- Activity: Your reply should reproduce each line below exactly and carry none of the pictures.

-.-.-

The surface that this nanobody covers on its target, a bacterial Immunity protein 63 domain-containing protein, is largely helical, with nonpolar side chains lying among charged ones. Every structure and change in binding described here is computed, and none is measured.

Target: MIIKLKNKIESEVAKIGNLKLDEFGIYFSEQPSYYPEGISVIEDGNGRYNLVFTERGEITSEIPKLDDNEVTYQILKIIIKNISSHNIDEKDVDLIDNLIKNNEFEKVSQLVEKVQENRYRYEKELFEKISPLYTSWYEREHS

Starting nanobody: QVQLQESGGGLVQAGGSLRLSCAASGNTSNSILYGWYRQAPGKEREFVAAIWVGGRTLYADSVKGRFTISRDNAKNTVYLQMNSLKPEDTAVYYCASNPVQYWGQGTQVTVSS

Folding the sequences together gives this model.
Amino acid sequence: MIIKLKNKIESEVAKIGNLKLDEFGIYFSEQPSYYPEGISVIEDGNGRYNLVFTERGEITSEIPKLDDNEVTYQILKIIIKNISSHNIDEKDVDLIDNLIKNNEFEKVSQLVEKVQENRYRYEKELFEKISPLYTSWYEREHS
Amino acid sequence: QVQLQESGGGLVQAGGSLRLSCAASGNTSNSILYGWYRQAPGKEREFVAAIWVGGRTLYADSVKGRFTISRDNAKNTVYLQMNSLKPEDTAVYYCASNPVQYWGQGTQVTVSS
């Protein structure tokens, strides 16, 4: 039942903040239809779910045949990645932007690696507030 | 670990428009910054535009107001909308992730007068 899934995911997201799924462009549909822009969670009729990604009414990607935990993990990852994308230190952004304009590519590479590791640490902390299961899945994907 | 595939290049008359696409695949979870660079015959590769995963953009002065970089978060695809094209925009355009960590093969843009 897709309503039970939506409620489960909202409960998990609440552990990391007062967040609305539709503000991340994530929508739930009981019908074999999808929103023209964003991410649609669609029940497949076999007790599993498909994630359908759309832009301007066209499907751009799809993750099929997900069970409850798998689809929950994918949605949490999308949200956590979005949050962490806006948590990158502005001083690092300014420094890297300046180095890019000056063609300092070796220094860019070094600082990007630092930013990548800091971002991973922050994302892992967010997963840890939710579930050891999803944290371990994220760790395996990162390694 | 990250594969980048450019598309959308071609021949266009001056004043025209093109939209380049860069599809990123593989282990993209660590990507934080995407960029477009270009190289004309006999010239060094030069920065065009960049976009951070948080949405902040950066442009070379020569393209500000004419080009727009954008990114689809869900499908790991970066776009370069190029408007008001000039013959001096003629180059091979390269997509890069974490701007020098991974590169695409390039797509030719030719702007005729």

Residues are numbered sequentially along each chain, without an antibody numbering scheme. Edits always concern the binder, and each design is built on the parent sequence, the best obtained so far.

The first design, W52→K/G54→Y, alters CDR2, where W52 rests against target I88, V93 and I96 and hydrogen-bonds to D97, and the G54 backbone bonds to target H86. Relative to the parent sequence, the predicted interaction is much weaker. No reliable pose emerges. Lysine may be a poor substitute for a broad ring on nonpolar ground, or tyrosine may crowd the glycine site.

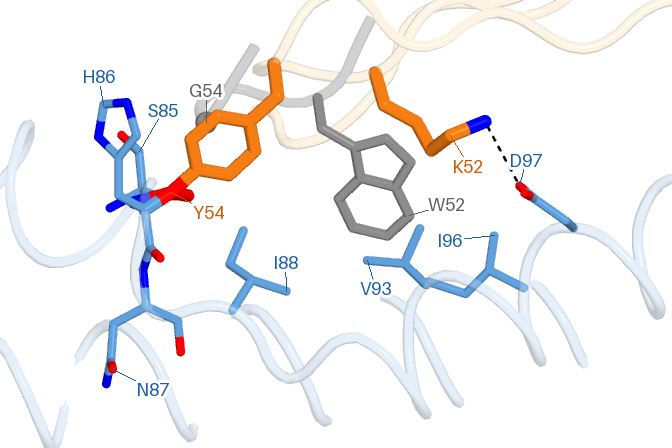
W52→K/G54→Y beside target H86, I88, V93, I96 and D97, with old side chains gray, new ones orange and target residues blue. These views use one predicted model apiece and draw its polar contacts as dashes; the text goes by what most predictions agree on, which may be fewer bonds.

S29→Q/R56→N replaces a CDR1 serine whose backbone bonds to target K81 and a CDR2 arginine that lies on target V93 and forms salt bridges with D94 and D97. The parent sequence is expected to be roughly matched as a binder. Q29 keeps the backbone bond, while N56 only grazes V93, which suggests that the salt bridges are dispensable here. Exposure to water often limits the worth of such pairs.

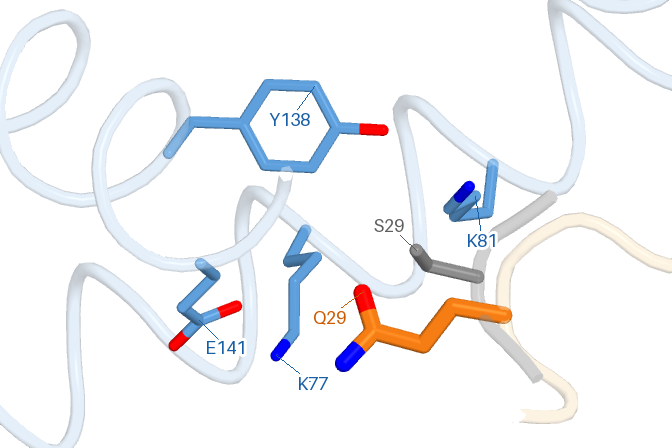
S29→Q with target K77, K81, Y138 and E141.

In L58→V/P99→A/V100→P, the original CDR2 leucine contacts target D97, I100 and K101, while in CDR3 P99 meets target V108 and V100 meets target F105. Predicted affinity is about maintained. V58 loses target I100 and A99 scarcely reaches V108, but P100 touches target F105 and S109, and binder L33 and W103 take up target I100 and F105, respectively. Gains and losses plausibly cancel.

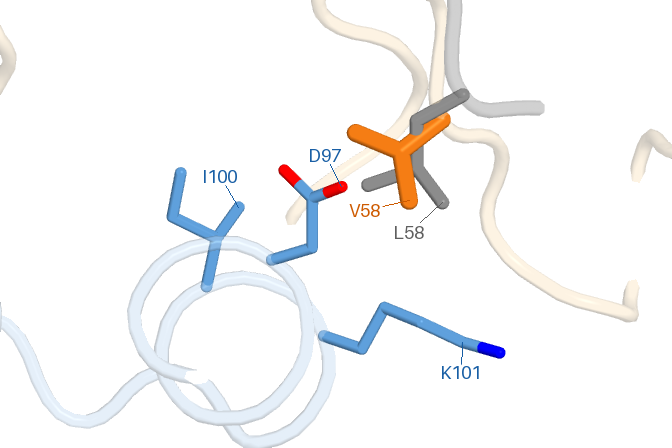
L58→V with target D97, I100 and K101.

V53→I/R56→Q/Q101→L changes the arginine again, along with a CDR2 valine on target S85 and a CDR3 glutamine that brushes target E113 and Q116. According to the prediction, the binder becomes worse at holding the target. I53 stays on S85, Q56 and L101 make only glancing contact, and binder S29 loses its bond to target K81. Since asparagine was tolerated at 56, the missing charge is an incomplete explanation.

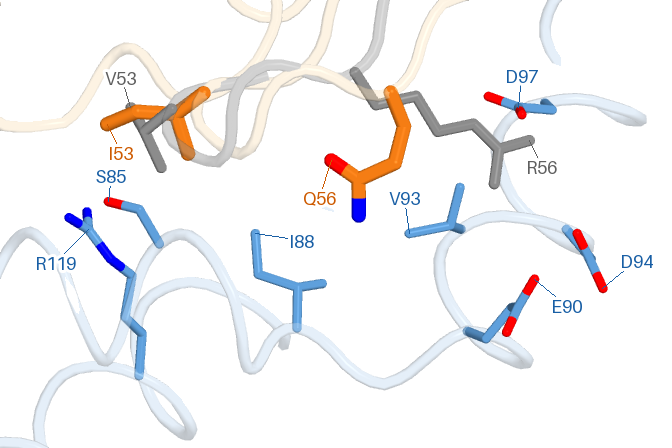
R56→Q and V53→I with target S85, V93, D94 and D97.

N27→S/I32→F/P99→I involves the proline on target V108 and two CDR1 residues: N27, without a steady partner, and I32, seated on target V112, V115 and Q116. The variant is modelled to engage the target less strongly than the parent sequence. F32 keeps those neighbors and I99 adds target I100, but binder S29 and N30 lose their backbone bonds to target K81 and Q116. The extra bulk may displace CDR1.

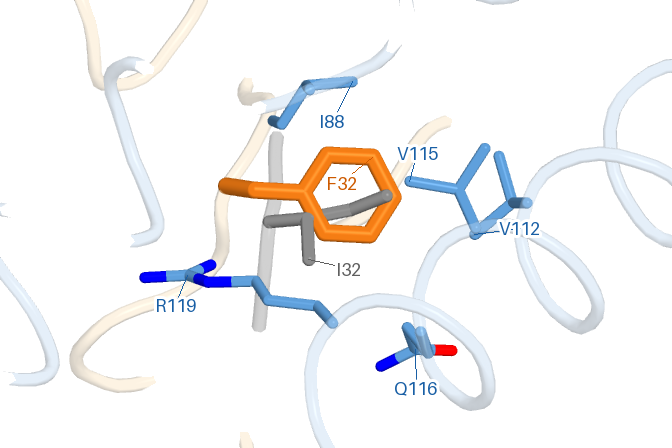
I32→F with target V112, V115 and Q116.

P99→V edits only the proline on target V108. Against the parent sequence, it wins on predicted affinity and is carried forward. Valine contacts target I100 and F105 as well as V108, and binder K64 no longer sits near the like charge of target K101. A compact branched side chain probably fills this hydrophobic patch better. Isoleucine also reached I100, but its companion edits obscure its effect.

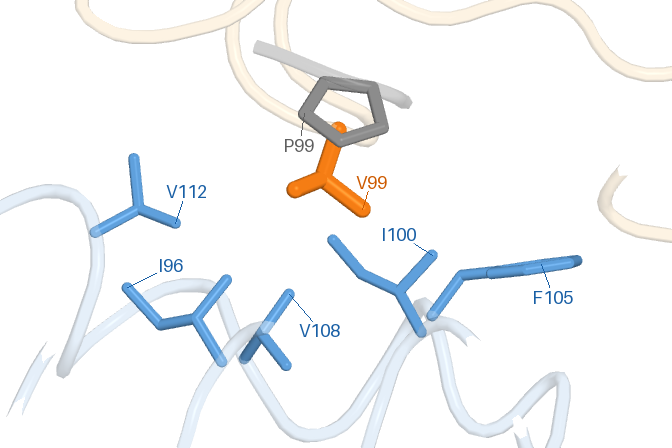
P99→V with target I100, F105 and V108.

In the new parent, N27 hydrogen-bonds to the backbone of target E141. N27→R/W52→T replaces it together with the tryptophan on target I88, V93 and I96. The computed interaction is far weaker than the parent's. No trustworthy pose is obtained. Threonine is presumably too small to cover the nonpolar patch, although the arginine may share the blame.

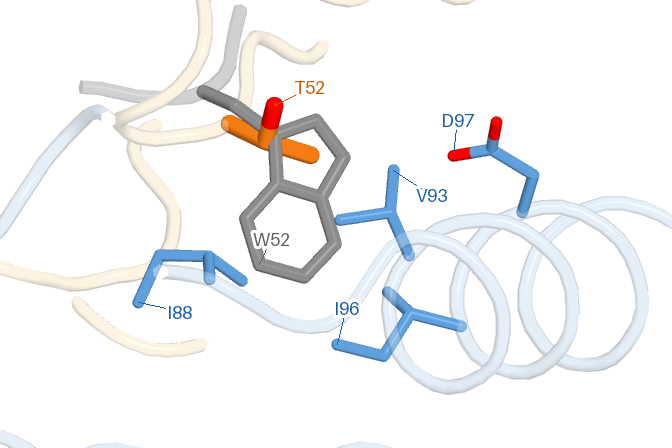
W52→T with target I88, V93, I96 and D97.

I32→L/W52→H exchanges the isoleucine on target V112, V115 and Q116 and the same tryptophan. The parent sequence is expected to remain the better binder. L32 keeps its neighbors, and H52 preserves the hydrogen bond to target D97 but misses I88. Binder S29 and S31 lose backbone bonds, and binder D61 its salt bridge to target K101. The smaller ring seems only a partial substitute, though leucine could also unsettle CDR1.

-.-.-

- Task response:
The surface that this nanobody covers on its target, a bacterial Immunity protein 63 domain-containing protein, is largely helical, with nonpolar side chains lying among charged ones. Every structure and change in binding described here is computed, and none is measured.

Target: MIIKLKNKIESEVAKIGNLKLDEFGIYFSEQPSYYPEGISVIEDGNGRYNLVFTERGEITSEIPKLDDNEVTYQILKIIIKNISSHNIDEKDVDLIDNLIKNNEFEKVSQLVEKVQENRYRYEKELFEKISPLYTSWYEREHS

Starting nanobody: QVQLQESGGGLVQAGGSLRLSCAASGNTSNSILYGWYRQAPGKEREFVAAIWVGGRTLYADSVKGRFTISRDNAKNTVYLQMNSLKPEDTAVYYCASNPVQYWGQGTQVTVSS

Folding the sequences together gives this model.
Amino acid sequence: MIIKLKNKIESEVAKIGNLKLDEFGIYFSEQPSYYPEGISVIEDGNGRYNLVFTERGEITSEIPKLDDNEVTYQILKIIIKNISSHNIDEKDVDLIDNLIKNNEFEKVSQLVEKVQENRYRYEKELFEKISPLYTSWYEREHS
Amino acid sequence: QVQLQESGGGLVQAGGSLRLSCAASGNTSNSILYGWYRQAPGKEREFVAAIWVGGRTLYADSVKGRFTISRDNAKNTVYLQMNSLKPEDTAVYYCASNPVQYWGQGTQVTVSS
């Protein structure tokens, strides 16, 4: 039942903040239809779910045949990645932007690696507030 | 670990428009910054535009107001909308992730007068 899934995911997201799924462009549909822009969670009729990604009414990607935990993990990852994308230190952004304009590519590479590791640490902390299961899945994907 | 595939290049008359696409695949979870660079015959590769995963953009002065970089978060695809094209925009355009960590093969843009 897709309503039970939506409620489960909202409960998990609440552990990391007062967040609305539709503000991340994530929508739930009981019908074999999808929103023209964003991410649609669609029940497949076999007790599993498909994630359908759309832009301007066209499907751009799809993750099929997900069970409850798998689809929950994918949605949490999308949200956590979005949050962490806006948590990158502005001083690092300014420094890297300046180095890019000056063609300092070796220094860019070094600082990007630092930013990548800091971002991973922050994302892992967010997963840890939710579930050891999803944290371990994220760790395996990162390694 | 990250594969980048450019598309959308071609021949266009001056004043025209093109939209380049860069599809990123593989282990993209660590990507934080995407960029477009270009190289004309006999010239060094030069920065065009960049976009951070948080949405902040950066442009070379020569393209500000004419080009727009954008990114689809869900499908790991970066776009370069190029408007008001000039013959001096003629180059091979390269997509890069974490701007020098991974590169695409390039797509030719030719702007005729």

Residues are numbered sequentially along each chain, without an antibody numbering scheme. Edits always concern the binder, and each design is built on the parent sequence, the best obtained so far.

The first design, W52→K/G54→Y, alters CDR2, where W52 rests against target I88, V93 and I96 and hydrogen-bonds to D97, and the G54 backbone bonds to target H86. Relative to the parent sequence, the predicted interaction is much weaker. No reliable pose emerges. Lysine may be a poor substitute for a broad ring on nonpolar ground, or tyrosine may crowd the glycine site.

W52→K/G54→Y beside target H86, I88, V93, I96 and D97, with old side chains gray, new ones orange and target residues blue. These views use one predicted model apiece and draw its polar contacts as dashes; the text goes by what most predictions agree on, which may be fewer bonds.

S29→Q/R56→N replaces a CDR1 serine whose backbone bonds to target K81 and a CDR2 arginine that lies on target V93 and forms salt bridges with D94 and D97. The parent sequence is expected to be roughly matched as a binder. Q29 keeps the backbone bond, while N56 only grazes V93, which suggests that the salt bridges are dispensable here. Exposure to water often limits the worth of such pairs.

S29→Q with target K77, K81, Y138 and E141.

In L58→V/P99→A/V100→P, the original CDR2 leucine contacts target D97, I100 and K101, while in CDR3 P99 meets target V108 and V100 meets target F105. Predicted affinity is about maintained. V58 loses target I100 and A99 scarcely reaches V108, but P100 touches target F105 and S109, and binder L33 and W103 take up target I100 and F105, respectively. Gains and losses plausibly cancel.

L58→V with target D97, I100 and K101.

V53→I/R56→Q/Q101→L changes the arginine again, along with a CDR2 valine on target S85 and a CDR3 glutamine that brushes target E113 and Q116. According to the prediction, the binder becomes worse at holding the target. I53 stays on S85, Q56 and L101 make only glancing contact, and binder S29 loses its bond to target K81. Since asparagine was tolerated at 56, the missing charge is an incomplete explanation.

R56→Q and V53→I with target S85, V93, D94 and D97.

N27→S/I32→F/P99→I involves the proline on target V108 and two CDR1 residues: N27, without a steady partner, and I32, seated on target V112, V115 and Q116. The variant is modelled to engage the target less strongly than the parent sequence. F32 keeps those neighbors and I99 adds target I100, but binder S29 and N30 lose their backbone bonds to target K81 and Q116. The extra bulk may displace CDR1.

I32→F with target V112, V115 and Q116.

P99→V edits only the proline on target V108. Against the parent sequence, it wins on predicted affinity and is carried forward. Valine contacts target I100 and F105 as well as V108, and binder K64 no longer sits near the like charge of target K101. A compact branched side chain probably fills this hydrophobic patch better. Isoleucine also reached I100, but its companion edits obscure its effect.

P99→V with target I100, F105 and V108.

In the new parent, N27 hydrogen-bonds to the backbone of target E141. N27→R/W52→T replaces it together with the tryptophan on target I88, V93 and I96. The computed interaction is far weaker than the parent's. No trustworthy pose is obtained. Threonine is presumably too small to cover the nonpolar patch, although the arginine may share the blame.

W52→T with target I88, V93, I96 and D97.

I32→L/W52→H exchanges the isoleucine on target V112, V115 and Q116 and the same tryptophan. The parent sequence is expected to remain the better binder. L32 keeps its neighbors, and H52 preserves the hydrogen bond to target D97 but misses I88. Binder S29 and S31 lose backbone bonds, and binder D61 its salt bridge to target K101. The smaller ring seems only a partial substitute, though leucine could also unsettle CDR1.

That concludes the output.